O mote para o debate está dado.

 

Importante é que esquadrinhemos todos os aspectos, envolvendo na discussão todos os partícipes [indústria, serviços, distribuição e pontos de venda (as associações de interesse económico), os consumidores, as Universidades, os Centros Tecnológicos & de Investigação…] para que as soluções mais adequadas se logrem e se imponham no interesse geral.

O Parlamento Europeu, com efeito, por Resolução de 25 de Novembro pretérito, sob o lema

“rumo a um Mercado Único mais sustentável para empresas e consumidores”,

confere particular relevo ao Direito à Reparação dos Produtos” (intentando gizar uma estratégia fulcral em matéria de REPARAÇÃO de BENS DE CONSUMO).

Dirigiu, por conseguinte, à Comissão Europeia um sem-número de recomendações que visam, com efeito, dar forma a um MERCADO INTERIOR SUSTENTÁVEL, como convém e constitui imperativo indeclinável de qualquer política europeia ou global de consumidores nos tempos que correm.

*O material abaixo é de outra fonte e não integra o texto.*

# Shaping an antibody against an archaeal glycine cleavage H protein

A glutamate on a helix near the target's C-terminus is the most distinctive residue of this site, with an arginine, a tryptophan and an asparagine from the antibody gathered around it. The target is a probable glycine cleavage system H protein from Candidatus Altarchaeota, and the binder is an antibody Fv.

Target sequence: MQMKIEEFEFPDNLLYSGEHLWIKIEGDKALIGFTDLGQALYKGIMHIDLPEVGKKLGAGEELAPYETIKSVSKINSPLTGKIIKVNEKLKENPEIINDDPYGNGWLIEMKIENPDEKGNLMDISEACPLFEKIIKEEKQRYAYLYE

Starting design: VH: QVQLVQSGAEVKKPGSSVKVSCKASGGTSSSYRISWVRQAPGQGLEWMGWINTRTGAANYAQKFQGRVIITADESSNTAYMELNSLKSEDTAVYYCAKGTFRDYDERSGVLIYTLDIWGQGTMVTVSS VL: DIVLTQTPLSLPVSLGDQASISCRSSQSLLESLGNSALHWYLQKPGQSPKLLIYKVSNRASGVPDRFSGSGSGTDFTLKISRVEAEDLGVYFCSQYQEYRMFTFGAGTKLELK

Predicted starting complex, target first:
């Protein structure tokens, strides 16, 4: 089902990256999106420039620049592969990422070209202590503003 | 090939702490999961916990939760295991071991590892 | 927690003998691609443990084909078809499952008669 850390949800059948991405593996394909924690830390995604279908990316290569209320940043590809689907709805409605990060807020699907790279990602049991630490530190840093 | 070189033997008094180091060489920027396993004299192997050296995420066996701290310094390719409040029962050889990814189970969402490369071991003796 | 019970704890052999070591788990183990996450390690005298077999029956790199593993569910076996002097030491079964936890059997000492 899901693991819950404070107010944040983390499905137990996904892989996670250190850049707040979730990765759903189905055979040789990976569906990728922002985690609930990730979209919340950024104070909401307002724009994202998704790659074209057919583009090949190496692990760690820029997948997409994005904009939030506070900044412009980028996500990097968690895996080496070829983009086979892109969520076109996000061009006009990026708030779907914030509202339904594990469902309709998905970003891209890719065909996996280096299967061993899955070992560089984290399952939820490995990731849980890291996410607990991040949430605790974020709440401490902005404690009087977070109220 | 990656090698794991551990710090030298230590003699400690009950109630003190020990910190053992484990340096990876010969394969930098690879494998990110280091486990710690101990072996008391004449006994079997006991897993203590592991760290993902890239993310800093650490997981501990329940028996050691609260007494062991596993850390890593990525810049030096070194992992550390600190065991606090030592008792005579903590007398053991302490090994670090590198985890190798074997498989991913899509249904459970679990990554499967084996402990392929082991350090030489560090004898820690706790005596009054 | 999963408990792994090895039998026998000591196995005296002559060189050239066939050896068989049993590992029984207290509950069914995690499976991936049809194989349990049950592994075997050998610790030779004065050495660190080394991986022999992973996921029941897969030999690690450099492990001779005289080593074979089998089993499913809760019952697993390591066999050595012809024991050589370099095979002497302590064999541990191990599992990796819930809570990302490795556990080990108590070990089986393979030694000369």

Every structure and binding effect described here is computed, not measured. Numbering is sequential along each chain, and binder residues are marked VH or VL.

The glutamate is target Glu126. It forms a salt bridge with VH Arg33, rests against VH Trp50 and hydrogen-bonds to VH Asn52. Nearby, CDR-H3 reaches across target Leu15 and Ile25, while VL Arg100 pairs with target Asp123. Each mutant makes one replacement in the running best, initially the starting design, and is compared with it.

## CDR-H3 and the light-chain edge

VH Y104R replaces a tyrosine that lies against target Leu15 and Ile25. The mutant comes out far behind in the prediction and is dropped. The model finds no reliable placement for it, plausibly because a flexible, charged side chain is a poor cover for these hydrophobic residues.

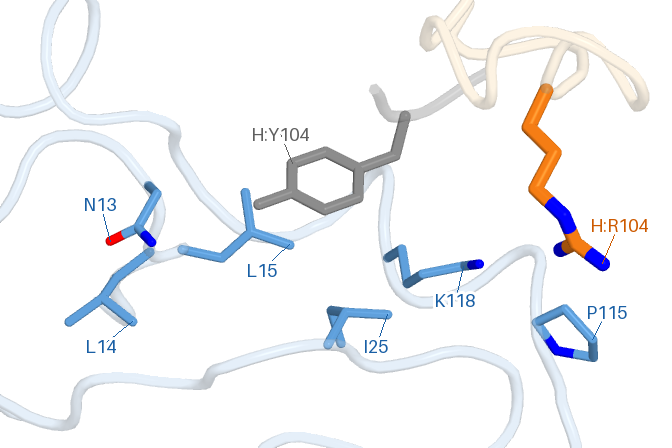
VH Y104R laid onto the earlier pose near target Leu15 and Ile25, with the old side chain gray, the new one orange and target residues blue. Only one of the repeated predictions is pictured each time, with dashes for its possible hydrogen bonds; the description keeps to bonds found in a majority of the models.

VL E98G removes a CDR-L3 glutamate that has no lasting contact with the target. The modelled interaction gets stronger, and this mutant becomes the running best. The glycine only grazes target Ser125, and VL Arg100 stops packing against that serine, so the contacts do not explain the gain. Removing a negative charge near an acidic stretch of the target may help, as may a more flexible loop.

E enumera um amplo leque de medidas que há que trasladar em forma de lei e se compendiam como segue:

· A outorga de um «direito de reparação» aos consumidores

· A promoção da reparação em vez da substituição

· A normalização das peças sobresselentes que promova a interoperabilidade e a inovação

· O acesso gratuito às informações necessárias para a reparação e a manutenção

· Um cacharolete de informações que os produtores terão de facultar sobre a disponibilidade de peças sobresselentes, actualizações de «software» e a possibilidade de reparação de um produto, nomeadamente acerca de:

o período estimado de disponibilidade a partir da data da compra,

o preço médio das peças sobresselentes no momento da compra,

o prazos aproximados recomendados de entrega e reparação

o e informações sobre os serviços de reparação e manutenção

· O período mínimo obrigatório para o fornecimento de peças sobresselentes em consonância com a duração de vida estimada do produto após a colocação no mercado da última unidade

· A garantia de preço razoável para as peças sobresselentes

· A garantia legal para as peças substituídas por um reparador profissional quando os produtos já não estiverem cobertos pela garantia legal ou comercial

· A criação de incentivos, como o «bónus do artesão», susceptíveis de promover as reparações, em particular após o fim da garantia legal.

 

Ao ritmo a que se as coisas se processam, em 2050, consumiremos o triplo do que o Planeta Terra nos oferece: algo como se houvesse três Terras, quando só uma existe!

“Dar mais vida aos produtos para que a vida se prolongue”: deverá ser o lema desta estratégia convertida em nova política de consumidores!

“Dar mais vida aos bens para que se dê mais vida à vida”

A seguir o debate que não pode tardar!

De molde a que cada um possa participar interessadamente nele!